Prestes a estrear nova moto no Arena Cross, multicampeão apresenta preparação necessária para o freestyle motocross

Na corrente evolutiva que gira o freestyle motocross, um elo é fundamental: a motocicleta. Elo que exige preparação para garantir boas manobras e segurança. Ainda cabe à moto transmitir ao público boa parte da identidade do piloto. Por isso, prestes a estrear a nova montaria no Arena Cross (24 de junho), Marcelo Simões mostra o que há de especial na preparação de uma moto para FMX.

Antes de tudo, Simões credita um componente como fundamental na preparação: as suspensões. O piloto justifica explicando que a execução de boas manobras e a própria segurança estão associadas ao sistema: “As suspensões ajudam a ‘copiar’ a rampa de lançamento, a projetar o piloto no salto da melhor maneira, e recebem o impacto no pouso”.

No que se refere à segurança, o sistema pode até salvar um piloto, caso cometa alguma falha. Simões cita exemplos como pouca aceleração ou aceleração excessiva, quando aplicadas rumo ao salto. Nestes casos, o pouso se dará, respectivamente, antes e depois do ponto ideal. Embora o corpo do piloto trabalhe em conjunto com o sistema para absorver impactos, nestas situações, a força da pancada será comportada principalmente pelas suspensões.

A evolução do freestyle motocross intensificou a preparação das suspensões para a modalidade. “As suspensões usadas nas motos de FMX derivam do motocross. Mas hoje pouco se parecem quando falamos em sistemas hidráulicos. Usamos componentes bem diferentes, configurações bem particulares. Na Race Tech, conseguimos ótimos resultados com peças especialmente fabricadas para isso, satisfazendo as necessidades de cada piloto”, explica Jaime Rodriguez, preparador da Race Tech, marca que equipa as suspensões da CRF 450 de Simões.
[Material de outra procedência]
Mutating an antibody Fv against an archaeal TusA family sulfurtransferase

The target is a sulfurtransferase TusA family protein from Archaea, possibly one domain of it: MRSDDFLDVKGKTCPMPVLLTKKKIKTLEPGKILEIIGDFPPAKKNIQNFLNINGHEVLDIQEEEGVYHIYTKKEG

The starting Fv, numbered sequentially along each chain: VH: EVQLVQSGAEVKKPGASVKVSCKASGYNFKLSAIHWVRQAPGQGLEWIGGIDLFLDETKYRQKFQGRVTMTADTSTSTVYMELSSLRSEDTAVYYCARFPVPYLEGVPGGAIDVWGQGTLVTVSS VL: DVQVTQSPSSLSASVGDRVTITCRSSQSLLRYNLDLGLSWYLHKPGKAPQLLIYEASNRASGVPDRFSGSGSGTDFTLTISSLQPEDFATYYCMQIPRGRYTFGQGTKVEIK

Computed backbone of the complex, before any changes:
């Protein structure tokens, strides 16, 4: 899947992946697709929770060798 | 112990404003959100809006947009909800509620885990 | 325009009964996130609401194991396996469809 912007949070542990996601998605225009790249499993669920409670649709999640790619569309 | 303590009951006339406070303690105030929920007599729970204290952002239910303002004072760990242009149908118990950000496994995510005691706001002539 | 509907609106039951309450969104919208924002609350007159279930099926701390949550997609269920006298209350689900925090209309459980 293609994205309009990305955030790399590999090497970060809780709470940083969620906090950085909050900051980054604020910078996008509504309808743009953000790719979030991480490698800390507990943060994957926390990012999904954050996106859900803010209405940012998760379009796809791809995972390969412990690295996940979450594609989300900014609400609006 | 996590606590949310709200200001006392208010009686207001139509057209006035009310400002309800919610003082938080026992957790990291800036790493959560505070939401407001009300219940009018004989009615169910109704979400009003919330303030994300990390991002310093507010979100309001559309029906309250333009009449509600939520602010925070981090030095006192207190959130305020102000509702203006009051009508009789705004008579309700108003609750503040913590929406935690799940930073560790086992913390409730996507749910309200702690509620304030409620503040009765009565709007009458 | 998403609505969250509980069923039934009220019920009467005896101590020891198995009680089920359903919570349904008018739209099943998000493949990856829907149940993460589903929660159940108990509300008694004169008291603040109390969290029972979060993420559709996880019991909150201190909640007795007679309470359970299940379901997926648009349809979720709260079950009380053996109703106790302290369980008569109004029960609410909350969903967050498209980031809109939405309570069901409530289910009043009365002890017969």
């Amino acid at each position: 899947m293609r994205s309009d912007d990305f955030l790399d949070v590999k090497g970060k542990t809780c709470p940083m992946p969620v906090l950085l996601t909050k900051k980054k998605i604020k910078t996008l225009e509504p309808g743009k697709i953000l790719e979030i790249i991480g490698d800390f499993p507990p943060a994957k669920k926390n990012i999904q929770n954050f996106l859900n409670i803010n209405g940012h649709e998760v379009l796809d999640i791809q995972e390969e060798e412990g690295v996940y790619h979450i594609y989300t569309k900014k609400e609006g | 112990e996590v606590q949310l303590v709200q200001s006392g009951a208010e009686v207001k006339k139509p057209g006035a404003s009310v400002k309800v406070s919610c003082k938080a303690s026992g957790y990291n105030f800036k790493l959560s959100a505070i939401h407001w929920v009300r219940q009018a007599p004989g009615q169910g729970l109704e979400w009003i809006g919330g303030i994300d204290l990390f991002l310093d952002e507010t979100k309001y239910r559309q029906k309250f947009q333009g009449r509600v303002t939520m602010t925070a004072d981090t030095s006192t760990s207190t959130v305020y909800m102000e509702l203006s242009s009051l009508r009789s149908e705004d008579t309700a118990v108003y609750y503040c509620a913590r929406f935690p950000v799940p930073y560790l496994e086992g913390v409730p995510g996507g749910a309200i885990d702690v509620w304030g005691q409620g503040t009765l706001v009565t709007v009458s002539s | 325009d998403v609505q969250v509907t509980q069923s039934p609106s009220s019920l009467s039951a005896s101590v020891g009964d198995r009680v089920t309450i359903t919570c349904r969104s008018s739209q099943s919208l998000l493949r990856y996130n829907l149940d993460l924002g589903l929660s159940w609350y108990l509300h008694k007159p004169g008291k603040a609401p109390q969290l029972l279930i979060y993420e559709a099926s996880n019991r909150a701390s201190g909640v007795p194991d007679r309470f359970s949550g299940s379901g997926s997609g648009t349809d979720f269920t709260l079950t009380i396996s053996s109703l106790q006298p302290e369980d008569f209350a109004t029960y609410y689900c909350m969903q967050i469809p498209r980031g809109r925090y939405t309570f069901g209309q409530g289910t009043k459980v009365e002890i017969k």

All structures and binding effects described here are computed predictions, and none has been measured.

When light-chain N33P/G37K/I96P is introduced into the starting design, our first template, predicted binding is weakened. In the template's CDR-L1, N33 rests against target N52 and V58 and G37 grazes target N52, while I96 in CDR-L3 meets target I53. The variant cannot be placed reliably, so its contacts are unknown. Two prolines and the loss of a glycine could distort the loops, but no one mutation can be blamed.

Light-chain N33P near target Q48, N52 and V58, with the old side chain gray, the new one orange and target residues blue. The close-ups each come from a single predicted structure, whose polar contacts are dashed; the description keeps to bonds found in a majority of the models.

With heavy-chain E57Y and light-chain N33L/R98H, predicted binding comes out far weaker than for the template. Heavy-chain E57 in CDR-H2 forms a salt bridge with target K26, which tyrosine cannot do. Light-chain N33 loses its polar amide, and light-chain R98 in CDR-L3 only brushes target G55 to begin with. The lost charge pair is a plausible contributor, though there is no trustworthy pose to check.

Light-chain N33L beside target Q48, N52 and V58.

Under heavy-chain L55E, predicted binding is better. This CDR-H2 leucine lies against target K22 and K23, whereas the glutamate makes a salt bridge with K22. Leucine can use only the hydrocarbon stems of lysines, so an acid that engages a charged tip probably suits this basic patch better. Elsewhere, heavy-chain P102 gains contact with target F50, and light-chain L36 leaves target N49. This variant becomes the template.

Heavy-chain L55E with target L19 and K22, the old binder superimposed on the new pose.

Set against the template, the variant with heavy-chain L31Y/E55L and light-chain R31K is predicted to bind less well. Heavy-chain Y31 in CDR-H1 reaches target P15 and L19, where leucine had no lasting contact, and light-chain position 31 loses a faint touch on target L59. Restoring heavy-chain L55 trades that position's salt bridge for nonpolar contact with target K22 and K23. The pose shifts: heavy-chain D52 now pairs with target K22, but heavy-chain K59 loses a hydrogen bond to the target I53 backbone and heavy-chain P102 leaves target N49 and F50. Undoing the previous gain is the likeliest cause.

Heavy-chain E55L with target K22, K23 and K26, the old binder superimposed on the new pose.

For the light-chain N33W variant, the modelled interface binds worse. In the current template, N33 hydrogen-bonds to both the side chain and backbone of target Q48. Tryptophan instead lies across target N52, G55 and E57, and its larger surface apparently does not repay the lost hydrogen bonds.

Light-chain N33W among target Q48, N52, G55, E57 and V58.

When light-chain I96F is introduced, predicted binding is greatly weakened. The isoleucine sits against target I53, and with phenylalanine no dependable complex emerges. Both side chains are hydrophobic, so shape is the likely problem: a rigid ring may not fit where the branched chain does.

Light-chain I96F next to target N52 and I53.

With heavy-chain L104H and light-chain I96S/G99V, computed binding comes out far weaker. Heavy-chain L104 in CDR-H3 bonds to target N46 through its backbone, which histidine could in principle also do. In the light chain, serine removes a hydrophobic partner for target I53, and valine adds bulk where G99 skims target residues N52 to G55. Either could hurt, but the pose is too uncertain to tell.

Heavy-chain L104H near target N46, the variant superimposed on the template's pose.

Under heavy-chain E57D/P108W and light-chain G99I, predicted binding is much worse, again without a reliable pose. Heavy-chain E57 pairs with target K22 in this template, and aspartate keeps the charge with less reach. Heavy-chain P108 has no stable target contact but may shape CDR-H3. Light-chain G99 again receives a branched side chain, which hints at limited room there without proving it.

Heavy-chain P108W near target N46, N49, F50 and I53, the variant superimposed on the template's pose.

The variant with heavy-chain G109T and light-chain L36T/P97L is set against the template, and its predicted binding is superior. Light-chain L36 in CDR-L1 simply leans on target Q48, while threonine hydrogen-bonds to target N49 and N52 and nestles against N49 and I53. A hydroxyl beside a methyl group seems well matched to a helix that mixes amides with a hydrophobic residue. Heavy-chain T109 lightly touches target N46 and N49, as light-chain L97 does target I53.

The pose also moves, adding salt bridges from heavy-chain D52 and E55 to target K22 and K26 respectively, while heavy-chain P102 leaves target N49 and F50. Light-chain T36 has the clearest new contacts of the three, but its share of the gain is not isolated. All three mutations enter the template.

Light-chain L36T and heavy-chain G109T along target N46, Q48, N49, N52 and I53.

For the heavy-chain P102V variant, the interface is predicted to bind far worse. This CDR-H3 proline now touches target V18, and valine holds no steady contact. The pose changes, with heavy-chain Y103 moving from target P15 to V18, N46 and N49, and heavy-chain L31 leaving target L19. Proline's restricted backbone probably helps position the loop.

Quando Rodriguez descreve o processo de preparação, nota-se que satisfazer a necessidade dos pilotos é algo meticuloso. Envolve analisar diversos aspectos individuais, para entender a fundo o que é preciso. Todavia, sintonizado ao discurso de Simões, um aspecto sobrepõe os demais na preparação: segurança. “Se não há segurança, não há evolução”, diz, categoricamente, Rodriguez.

Complexidade técnica à parte, basta observar o ápice de uma manobra para perceber que boa parte da atração do FMX reside no apelo visual. O que levou os pilotos a criarem grafismos e estética distintas das corridas. Normalmente, o visual reflete gosto ou personalidade do piloto. E a missão de criar a arte da moto de Simões ficou sob responsabilidade da DeMX. A empresa conseguiu aliar o estilo e ao destaque aos patrocinadores exibidos na moto.

Todo este trabalho de preparação será visto em ação em 24 de junho, em Criciúma (SC). A cidade recebe a 2ª etapa do Arena Cross 2017, campeonato no qual Simões realiza apresentações de freestyle motocross em todo o calendário.